ICICI Prudential Mutual Fund managed Bharat 22 ETF’s new fund offer (NFO) has size of over Rs8,000 crore. As much as 25% of total issue size, or Rs2,000 crore, was reserved for anchor investors who put in bids worth about Rs12,000 crore, ICICI Prudential MF said.

The NFO received subscriptions from across the board including mutual funds, foreign portfolio investors, insurance and retirement funds. LIC, Bank of India, SBI Pension Fund, EPFO and HDFC Ergo Insurance among others have put in bids. The issue will open for subscription for retail investors on Wednesday and will remain open till 17 November.

This Index is a unique blend of shares of key central public sector enterprises (CPSEs), public sector banks (PSBs) and also the government owned shares in blue chip private companies like Larsen & Tubro (L&T), Axis Bank and ITC. “The units of the scheme will be allotted 25 per cent to each category of investors. In this ETF, the Retirement Fund has been made separate category of investors," a finance ministry statement said.

In case of spill-over, additional portion will be allocated giving preference to retail and retirement funds, it said, adding, there is a 3% discount across the board. The shares of the government companies represent six crore sectors of the economy — finance, industry, energy, utilities, fast moving consumer goods (FMCG) and basic materials making the index broad-based and diversified.

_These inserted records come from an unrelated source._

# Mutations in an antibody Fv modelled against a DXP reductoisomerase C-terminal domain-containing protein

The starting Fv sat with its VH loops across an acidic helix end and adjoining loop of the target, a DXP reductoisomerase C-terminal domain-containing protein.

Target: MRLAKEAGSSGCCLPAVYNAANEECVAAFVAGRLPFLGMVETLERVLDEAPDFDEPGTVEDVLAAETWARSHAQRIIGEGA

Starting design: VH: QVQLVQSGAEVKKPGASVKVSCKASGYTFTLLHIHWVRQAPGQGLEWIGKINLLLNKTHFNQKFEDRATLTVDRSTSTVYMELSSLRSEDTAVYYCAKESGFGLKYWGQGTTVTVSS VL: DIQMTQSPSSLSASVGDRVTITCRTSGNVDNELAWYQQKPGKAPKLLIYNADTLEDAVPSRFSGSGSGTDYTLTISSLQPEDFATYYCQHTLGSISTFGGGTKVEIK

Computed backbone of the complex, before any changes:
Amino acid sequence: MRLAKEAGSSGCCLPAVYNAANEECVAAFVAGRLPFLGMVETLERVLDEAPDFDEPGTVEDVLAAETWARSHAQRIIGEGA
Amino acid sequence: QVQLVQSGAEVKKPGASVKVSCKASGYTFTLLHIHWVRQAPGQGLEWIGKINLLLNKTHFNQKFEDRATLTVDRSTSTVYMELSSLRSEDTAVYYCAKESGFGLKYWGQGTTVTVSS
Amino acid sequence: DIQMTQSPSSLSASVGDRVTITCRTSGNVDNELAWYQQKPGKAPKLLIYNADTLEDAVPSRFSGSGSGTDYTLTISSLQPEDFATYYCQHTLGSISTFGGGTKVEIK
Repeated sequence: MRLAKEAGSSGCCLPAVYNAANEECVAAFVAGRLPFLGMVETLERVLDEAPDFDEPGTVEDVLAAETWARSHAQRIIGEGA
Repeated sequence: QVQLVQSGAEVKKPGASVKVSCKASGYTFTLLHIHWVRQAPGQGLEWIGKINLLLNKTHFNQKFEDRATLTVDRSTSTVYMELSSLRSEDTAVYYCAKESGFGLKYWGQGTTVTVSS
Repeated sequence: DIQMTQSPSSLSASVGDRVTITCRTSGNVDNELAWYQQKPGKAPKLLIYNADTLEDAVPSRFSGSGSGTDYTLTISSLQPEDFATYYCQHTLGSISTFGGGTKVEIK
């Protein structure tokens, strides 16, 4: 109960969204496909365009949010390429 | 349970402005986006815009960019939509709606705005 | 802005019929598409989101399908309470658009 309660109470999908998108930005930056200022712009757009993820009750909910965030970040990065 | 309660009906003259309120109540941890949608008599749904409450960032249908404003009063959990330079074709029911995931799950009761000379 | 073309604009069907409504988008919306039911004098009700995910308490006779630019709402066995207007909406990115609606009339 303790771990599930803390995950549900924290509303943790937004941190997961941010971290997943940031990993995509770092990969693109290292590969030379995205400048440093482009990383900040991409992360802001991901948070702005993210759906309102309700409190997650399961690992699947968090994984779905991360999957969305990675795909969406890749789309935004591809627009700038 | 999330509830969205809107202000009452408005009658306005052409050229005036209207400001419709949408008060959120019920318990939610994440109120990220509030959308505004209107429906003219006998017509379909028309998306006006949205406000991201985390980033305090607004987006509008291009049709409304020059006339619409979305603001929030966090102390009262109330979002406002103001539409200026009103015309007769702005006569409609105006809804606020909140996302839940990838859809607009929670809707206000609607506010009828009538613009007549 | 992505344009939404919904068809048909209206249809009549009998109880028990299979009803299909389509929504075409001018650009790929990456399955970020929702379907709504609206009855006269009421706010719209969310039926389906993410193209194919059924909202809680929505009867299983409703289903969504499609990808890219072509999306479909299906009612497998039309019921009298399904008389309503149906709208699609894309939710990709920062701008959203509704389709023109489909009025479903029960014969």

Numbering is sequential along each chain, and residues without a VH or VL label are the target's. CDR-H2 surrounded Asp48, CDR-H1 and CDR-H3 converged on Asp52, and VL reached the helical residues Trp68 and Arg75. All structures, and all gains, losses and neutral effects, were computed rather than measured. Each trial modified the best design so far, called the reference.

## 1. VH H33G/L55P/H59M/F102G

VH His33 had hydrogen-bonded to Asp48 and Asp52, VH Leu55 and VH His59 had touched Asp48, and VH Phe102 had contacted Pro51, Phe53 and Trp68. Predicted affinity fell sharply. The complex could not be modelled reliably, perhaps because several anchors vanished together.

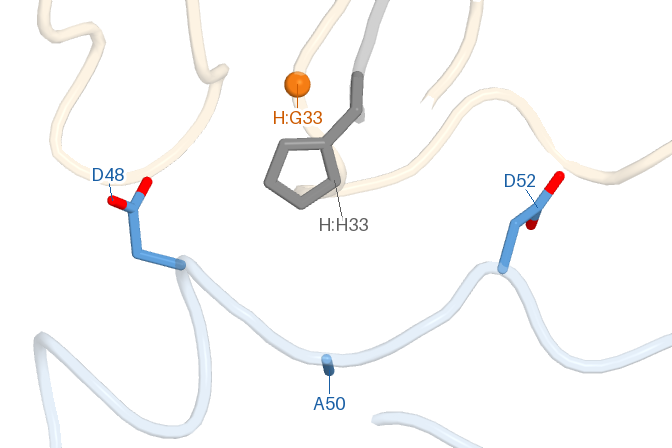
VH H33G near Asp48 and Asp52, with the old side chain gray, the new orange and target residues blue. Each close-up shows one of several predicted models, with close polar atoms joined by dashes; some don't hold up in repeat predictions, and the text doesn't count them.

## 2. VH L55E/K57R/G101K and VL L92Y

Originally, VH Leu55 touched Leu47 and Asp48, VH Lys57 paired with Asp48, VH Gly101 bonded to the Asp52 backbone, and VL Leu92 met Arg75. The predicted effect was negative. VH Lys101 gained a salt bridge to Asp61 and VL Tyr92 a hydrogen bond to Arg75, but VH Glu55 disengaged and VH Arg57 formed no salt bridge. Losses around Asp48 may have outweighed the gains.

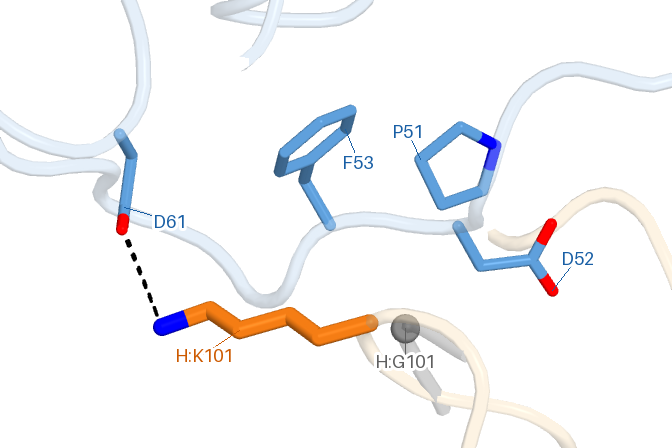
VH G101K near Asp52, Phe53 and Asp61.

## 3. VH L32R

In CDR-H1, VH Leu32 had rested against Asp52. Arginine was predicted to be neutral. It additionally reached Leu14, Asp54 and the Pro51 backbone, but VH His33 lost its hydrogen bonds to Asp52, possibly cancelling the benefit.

The ETF will help the government meet its ambitious Rs72,500 crore disinvestment target for the current fiscal. “We are delighted to see the overwhelming response received from anchor investors and aiding the Government of India’s disinvestment programme. Over the next three days, we look forward to active participation from Non Anchor Investor category who have the opportunity to participate in the India growth story, at a discounted price, through this attractive long term investment opportunity," ICICI Prudential Mutual Fund managing director and chief executive officer (CEO) Nimesh Shah said in a statement.

The state-owned companies or PSUs that are part of the new ETF are ONGC, IOC, SBI, BPCL, Coal India and Nalco. The other central public sector entities on the list are Bharat Electronics, Engineers India, NBCC, NTPC, NHPC, SJVNL, GAIL, PGCIL and NLC India.

Only three public sector banks — SBI, Indian Bank and Bank of Baroda — figure in the Bharat-22 index. On Monday, Anuradha Thakur, joint secretary at the department of investment and public asset management (DIPAM), had said that the initial issue size for the ETF is Rs8,000 crore but government can also consider going beyond looking at the response.

“The BHARAT 22 ETF is an excellent avenue for investors to participate in some of the best companies with high future grown potential. The ETF is well diversified with investments across six core sectors and offers good prospects for investors," said Neeraj Kumar Gupta, secretary, DIPAM.

The government had raised about Rs8,500 crore through the two tranches of CPSE ETF last fiscal. It had first launched ETF in March 2014 and had garnered Rs3,000 crore. The first CPSE ETF consisted of scrips of 10 PSUs — ONGC, Coal India, IOC, GAIL (India), Oil India, PFC, Bharat Electronics, REC, Engineers India and Container Corporation of India.